Ânsia de totalidade e vontade de domínio, não
diversas do impulso que, segundo as palavras de um antigo retórico, levava
Alexandre a tentar ultrapassar os confins do mundo. E também se dizia que ele
pretendera uma biblioteca de dimensões imponentes em Nínive, para a qual mandara
preparar traduções dos textos caldeus. Portanto, o objectivo almejado pelos
Ptolomeus e executado pelos seus bibliotecários não era apenas a aquisição dos
livros do mundo inteiro, mas também a sua tradução para o grego. Naturalmente,
podiam ser reelaborações e compêndios em grego, como, por exemplo, as Histórias egípcias de
Maneton, um sacerdote oriundo de Sebenito (uma região do Delta) e actuante em
Heliópolis. Maneton reelaborou dezenas e dezenas de fontes, rolos conservados
nos templos, listas de soberanos e suas proezas, tal como fizera Megástenes,
embaixador do rei Seleuco da Síria na corte indiana de Pataliputra, com tantas fontes
indianas. Com as armas dos macedónios, em poucos anos os gregos tornaram-se a
casta dominante em todo o mundo conhecido: da Sicília à África do Norte, da península
balcânica à Ásia Menor, do Irão à Índia e ao Afeganistão, onde se detivera Alexandre.
Os gregos não aprenderam a língua dos seus novos súbditos, mas compreenderam
que, para dominá-los, era preciso entendê-los, e que para entendê-los era
necessário traduzir e reunir os seus livros. Assim nasceram bibliotecas reais
em todas as capitais helénicas: não apenas como factor de prestígio, mas também
como instrumento de dominação.
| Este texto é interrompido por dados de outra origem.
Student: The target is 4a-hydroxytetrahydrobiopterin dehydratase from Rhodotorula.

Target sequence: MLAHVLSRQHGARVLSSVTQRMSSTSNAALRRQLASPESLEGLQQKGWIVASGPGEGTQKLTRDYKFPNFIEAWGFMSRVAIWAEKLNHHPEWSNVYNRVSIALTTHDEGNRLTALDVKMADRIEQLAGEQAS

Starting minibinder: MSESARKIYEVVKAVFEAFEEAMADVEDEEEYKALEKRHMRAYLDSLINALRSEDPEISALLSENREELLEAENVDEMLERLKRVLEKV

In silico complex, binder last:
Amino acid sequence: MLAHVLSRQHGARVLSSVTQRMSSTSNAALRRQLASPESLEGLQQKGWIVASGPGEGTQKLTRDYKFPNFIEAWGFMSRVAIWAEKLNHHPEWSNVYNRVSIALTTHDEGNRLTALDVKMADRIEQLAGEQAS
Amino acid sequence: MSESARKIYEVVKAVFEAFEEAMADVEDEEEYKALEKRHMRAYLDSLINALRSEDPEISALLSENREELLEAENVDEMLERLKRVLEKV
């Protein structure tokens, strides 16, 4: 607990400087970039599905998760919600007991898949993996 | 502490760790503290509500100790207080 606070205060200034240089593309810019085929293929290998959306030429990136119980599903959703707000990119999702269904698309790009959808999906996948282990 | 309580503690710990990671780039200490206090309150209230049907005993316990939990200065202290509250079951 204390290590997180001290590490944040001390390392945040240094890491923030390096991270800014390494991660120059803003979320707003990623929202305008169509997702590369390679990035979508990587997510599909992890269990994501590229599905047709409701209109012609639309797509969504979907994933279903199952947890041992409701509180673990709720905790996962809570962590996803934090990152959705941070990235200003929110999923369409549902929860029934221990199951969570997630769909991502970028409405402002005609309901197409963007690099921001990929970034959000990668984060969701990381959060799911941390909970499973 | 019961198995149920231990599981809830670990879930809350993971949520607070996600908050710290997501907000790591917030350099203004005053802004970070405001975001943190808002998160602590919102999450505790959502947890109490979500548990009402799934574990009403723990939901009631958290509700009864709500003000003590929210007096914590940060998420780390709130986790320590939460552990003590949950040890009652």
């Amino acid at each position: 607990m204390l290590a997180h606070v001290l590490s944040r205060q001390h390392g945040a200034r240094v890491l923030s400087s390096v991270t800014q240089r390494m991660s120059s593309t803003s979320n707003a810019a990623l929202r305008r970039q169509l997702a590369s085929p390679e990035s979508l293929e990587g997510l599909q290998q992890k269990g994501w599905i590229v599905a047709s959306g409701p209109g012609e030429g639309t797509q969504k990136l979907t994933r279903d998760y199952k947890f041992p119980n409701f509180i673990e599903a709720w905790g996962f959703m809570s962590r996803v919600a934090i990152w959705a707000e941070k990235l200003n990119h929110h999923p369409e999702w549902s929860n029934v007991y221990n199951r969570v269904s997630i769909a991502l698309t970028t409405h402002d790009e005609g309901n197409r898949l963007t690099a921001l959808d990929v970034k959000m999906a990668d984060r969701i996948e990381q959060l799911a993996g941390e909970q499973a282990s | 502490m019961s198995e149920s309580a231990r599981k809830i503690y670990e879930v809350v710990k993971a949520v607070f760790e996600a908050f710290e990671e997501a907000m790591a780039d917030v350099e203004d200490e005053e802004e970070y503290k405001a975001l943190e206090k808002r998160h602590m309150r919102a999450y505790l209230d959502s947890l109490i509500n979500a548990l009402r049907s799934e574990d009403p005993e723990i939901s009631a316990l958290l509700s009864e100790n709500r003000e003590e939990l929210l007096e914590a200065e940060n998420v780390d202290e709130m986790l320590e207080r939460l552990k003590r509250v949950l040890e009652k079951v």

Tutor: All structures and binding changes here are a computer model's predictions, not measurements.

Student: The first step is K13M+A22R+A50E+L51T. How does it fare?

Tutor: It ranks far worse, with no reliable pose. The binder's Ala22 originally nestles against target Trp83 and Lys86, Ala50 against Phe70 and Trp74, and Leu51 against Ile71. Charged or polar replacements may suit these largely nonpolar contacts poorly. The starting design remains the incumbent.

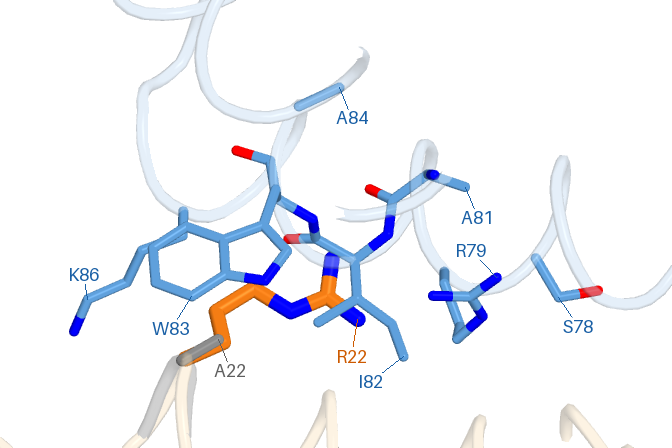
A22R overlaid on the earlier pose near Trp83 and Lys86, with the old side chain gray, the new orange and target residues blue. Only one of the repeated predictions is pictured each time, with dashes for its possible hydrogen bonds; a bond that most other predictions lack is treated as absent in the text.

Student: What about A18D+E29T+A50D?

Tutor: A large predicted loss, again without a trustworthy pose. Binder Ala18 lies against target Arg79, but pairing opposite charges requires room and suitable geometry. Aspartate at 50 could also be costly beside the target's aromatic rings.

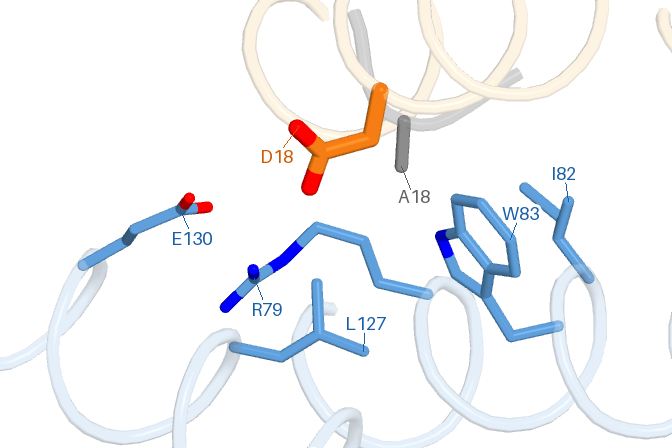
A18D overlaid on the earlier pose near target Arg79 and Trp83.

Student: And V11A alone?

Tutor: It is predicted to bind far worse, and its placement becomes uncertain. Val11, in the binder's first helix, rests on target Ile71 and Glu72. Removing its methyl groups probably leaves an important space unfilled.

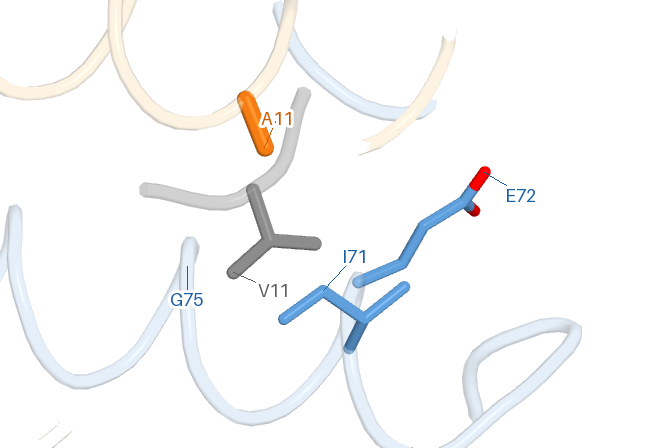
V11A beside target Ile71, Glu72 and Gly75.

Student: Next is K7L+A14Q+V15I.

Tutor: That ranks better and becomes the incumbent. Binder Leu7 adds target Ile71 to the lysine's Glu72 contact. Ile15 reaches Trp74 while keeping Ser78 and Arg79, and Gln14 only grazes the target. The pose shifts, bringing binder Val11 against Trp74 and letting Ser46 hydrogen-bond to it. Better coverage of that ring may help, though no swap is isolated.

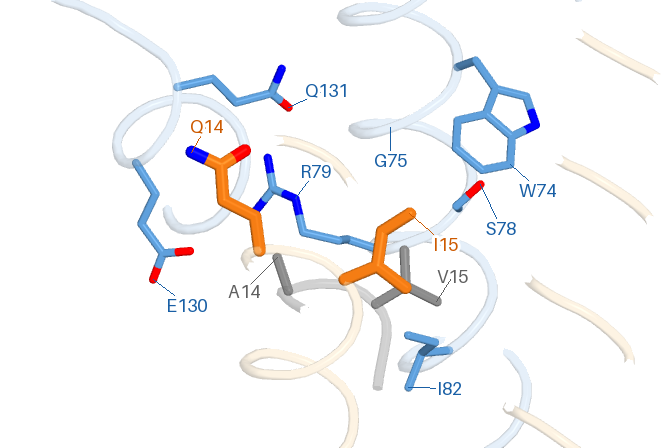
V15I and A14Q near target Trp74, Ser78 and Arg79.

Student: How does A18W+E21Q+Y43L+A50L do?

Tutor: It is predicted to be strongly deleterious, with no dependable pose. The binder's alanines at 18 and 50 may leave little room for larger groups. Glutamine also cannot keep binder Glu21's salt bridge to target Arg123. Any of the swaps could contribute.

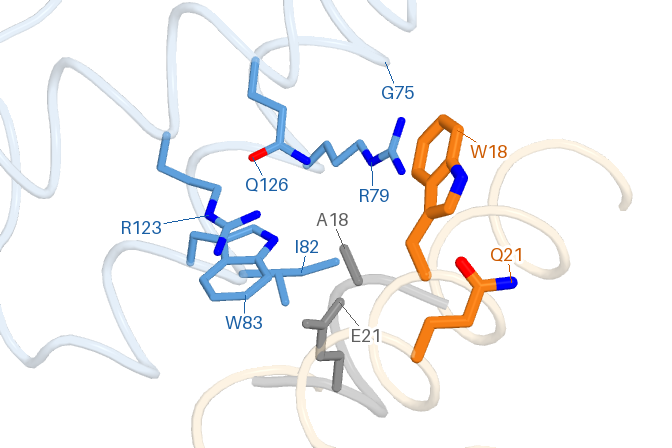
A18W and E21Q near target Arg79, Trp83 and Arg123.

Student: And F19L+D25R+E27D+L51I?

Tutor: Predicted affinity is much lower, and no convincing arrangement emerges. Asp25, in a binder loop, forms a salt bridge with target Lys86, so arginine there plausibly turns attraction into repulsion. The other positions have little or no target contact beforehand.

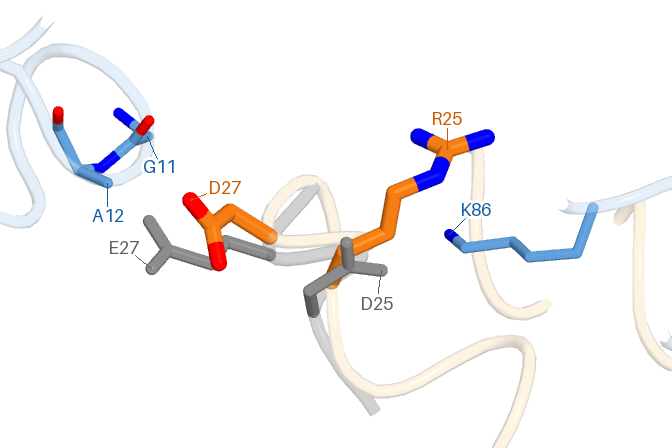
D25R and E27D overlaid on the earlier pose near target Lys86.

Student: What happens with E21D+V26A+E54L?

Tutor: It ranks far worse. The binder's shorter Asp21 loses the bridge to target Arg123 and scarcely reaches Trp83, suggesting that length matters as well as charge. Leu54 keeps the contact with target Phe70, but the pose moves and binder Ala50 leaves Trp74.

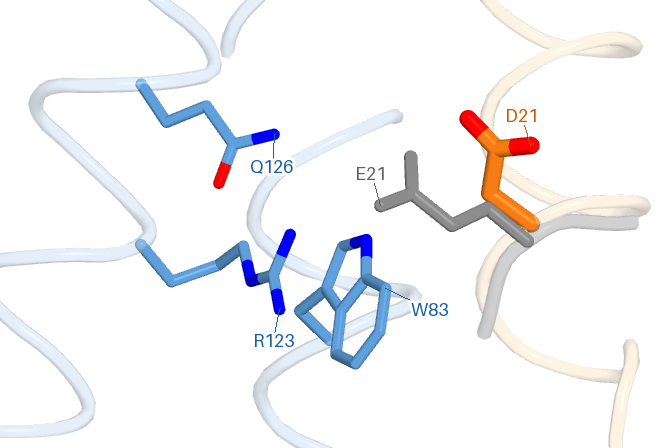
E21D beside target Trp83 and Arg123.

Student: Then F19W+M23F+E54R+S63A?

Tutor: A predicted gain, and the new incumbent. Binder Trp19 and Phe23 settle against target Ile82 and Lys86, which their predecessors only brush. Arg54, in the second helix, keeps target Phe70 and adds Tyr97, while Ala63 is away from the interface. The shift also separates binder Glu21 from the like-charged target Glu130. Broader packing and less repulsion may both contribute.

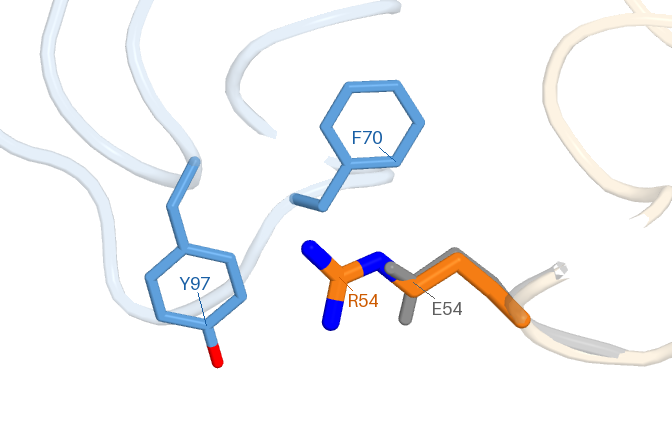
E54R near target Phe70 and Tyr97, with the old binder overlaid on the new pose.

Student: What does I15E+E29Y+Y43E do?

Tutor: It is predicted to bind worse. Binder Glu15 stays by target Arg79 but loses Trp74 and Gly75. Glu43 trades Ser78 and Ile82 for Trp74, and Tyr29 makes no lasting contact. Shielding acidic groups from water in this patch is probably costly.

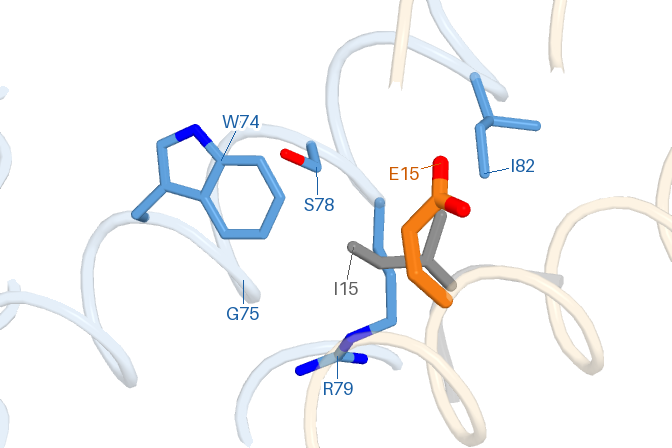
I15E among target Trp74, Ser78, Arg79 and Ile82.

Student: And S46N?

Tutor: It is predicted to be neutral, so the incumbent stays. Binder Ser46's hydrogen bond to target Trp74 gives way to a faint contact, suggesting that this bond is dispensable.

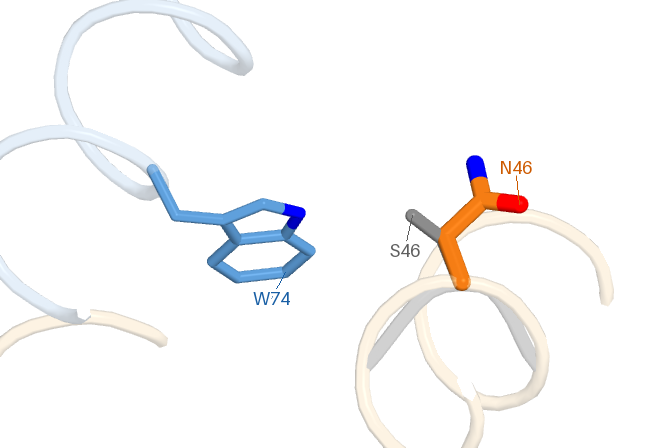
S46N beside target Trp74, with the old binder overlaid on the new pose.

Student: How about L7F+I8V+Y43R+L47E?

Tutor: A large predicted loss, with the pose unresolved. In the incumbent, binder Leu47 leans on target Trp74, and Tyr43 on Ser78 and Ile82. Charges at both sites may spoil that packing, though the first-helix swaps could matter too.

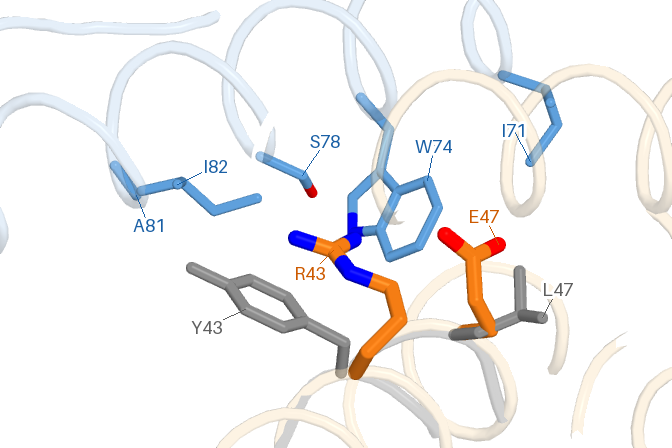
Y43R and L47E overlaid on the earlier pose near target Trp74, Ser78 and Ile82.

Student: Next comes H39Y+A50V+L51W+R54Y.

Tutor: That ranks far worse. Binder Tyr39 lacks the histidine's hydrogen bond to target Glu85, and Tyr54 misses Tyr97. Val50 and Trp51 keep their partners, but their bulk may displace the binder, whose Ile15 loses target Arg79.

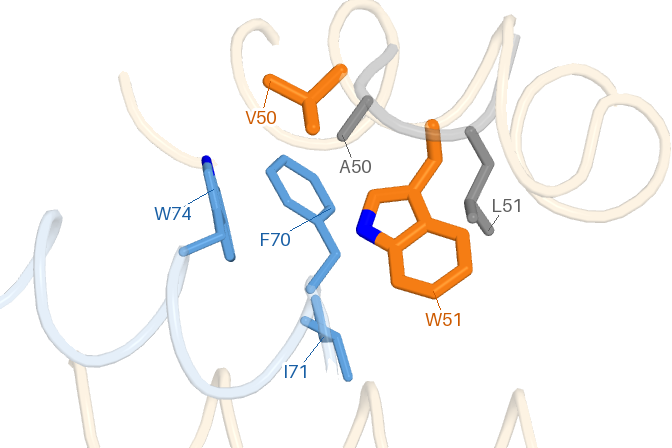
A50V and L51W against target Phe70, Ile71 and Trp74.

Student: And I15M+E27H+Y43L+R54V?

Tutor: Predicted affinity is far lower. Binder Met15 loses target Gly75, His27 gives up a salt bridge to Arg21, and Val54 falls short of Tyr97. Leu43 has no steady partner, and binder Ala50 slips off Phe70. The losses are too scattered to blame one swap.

Nessa obra sistemática de tradução e aquisição,
coube um lugar de destaque aos livros sagrados dos povos dominados, por ser a religião,
para quem pretendia governá-los, como que a porta de suas almas.
Deixo
os livros para Neleu
Quando morreu Teofrasto, num ano entre 288 e 284
a.C., descobriu-se no seu testamento uma cláusula bastante estranha: deixo
todos os livros para Neleu. Aos outros alunos deixava como herança o jardim
e a alameda coberta, e os edifícios próximos ao jardim. (Isso lhe era possível
graças a Demétrio, que, como senhor de Atenas, conseguira que Teofrasto, mesmo
não sendo cidadão ateniense, entrasse finalmente em posse do terreno onde se
situava a escola). Os livros, pelo contrário, destinavam-se apenas a Neleu. Porque
esse privilégio, e que livros eram? Neleu, natural da cidadezinha asiática de
Scepsi, na Tróade, então era provavelmente o último aluno vivo de Aristóteles». In Luciano Canfora, A Biblioteca
Desaparecida, Histórias da Biblioteca de Alexandria, 1986, Companhia das
Letras, 1989,ISBN 978-857-164-051-1.